↓↓↓

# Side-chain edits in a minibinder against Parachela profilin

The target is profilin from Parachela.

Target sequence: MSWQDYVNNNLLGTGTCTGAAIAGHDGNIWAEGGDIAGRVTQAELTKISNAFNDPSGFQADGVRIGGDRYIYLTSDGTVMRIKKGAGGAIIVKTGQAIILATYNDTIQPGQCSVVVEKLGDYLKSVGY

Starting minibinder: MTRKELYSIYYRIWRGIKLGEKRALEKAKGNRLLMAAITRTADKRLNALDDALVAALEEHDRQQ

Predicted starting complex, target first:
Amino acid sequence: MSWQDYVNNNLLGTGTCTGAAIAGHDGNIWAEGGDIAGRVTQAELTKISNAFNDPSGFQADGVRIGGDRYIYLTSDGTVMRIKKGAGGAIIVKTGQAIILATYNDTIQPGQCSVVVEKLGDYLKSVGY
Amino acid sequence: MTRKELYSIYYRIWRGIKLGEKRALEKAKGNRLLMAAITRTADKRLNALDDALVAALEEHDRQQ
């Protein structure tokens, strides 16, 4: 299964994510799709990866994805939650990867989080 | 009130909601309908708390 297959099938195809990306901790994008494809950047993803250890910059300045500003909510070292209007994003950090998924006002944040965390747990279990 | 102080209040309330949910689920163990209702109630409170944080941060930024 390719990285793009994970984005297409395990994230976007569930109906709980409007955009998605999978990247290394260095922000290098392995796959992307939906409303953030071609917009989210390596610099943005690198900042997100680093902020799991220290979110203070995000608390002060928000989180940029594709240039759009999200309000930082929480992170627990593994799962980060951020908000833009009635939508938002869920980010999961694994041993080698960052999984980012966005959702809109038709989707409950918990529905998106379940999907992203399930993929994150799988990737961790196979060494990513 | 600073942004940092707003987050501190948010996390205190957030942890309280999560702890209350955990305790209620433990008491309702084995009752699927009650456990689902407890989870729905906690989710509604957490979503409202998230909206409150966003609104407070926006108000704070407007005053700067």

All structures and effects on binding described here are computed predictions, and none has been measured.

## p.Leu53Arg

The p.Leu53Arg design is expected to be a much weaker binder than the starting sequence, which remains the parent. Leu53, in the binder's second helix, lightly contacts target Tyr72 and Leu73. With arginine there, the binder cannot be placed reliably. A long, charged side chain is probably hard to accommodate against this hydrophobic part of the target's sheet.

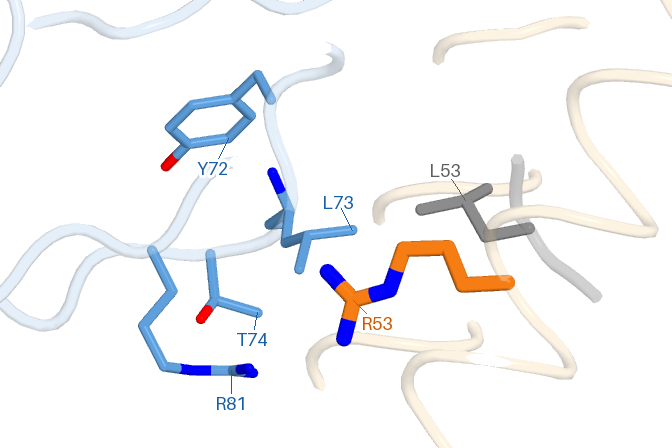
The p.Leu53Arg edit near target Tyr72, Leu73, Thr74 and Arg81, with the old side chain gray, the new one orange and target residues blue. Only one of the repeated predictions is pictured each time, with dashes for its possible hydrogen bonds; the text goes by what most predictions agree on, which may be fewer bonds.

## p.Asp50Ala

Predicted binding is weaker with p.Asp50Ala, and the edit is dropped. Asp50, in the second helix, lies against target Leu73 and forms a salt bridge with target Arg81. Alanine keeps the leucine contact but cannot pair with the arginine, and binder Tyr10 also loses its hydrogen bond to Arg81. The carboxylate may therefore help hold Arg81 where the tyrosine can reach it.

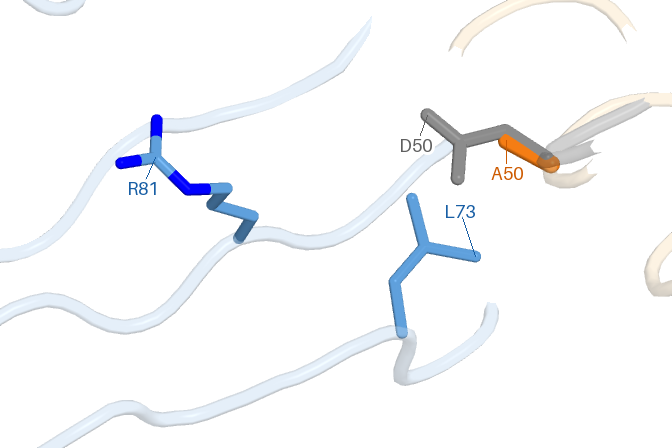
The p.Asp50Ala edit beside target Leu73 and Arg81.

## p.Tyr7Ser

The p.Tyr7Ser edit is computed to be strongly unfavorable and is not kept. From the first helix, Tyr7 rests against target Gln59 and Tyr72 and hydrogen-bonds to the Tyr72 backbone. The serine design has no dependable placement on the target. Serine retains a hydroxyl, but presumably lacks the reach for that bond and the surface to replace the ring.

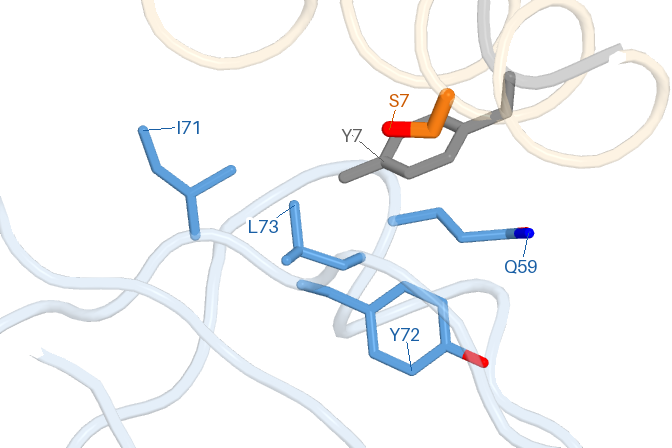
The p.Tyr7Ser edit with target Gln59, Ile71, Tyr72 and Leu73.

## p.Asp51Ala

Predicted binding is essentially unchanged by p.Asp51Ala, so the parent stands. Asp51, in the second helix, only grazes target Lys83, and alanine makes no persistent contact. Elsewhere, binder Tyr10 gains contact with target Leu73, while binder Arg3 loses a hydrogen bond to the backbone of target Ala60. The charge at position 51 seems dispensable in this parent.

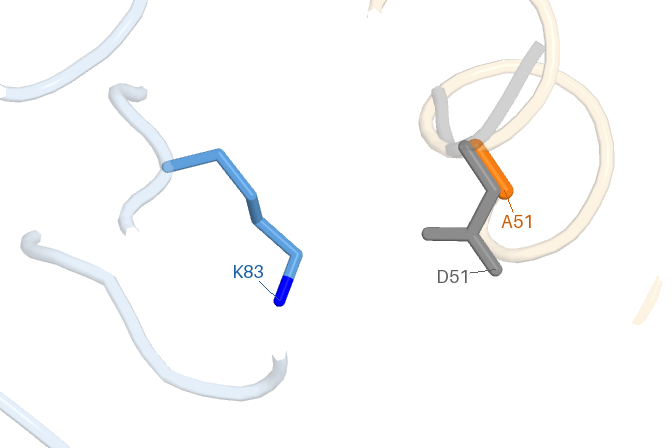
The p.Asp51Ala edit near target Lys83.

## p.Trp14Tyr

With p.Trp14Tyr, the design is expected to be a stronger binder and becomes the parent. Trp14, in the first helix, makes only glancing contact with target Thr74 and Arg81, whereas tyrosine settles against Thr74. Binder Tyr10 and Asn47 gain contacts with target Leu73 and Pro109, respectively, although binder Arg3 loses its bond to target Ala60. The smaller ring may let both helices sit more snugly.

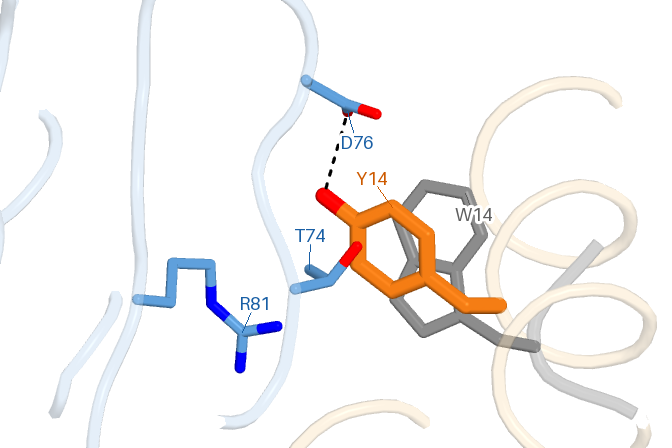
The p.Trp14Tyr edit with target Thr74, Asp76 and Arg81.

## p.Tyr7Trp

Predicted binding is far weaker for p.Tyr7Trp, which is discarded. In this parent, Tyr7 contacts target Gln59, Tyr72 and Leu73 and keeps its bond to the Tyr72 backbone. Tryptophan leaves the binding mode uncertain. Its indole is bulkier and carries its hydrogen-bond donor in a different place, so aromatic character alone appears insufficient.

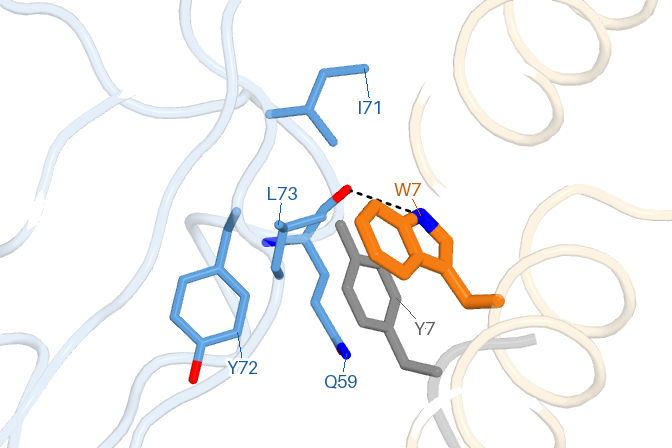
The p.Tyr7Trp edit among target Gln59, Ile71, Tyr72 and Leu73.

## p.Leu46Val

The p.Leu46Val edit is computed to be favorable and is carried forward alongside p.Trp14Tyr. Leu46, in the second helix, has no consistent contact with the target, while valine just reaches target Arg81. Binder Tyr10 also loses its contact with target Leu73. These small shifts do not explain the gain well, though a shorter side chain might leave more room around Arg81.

↑↑↑

* What you need to do
Of the lines in the listing, some hold the word "Amino". Report how many, and only that.

* Exercise solution
2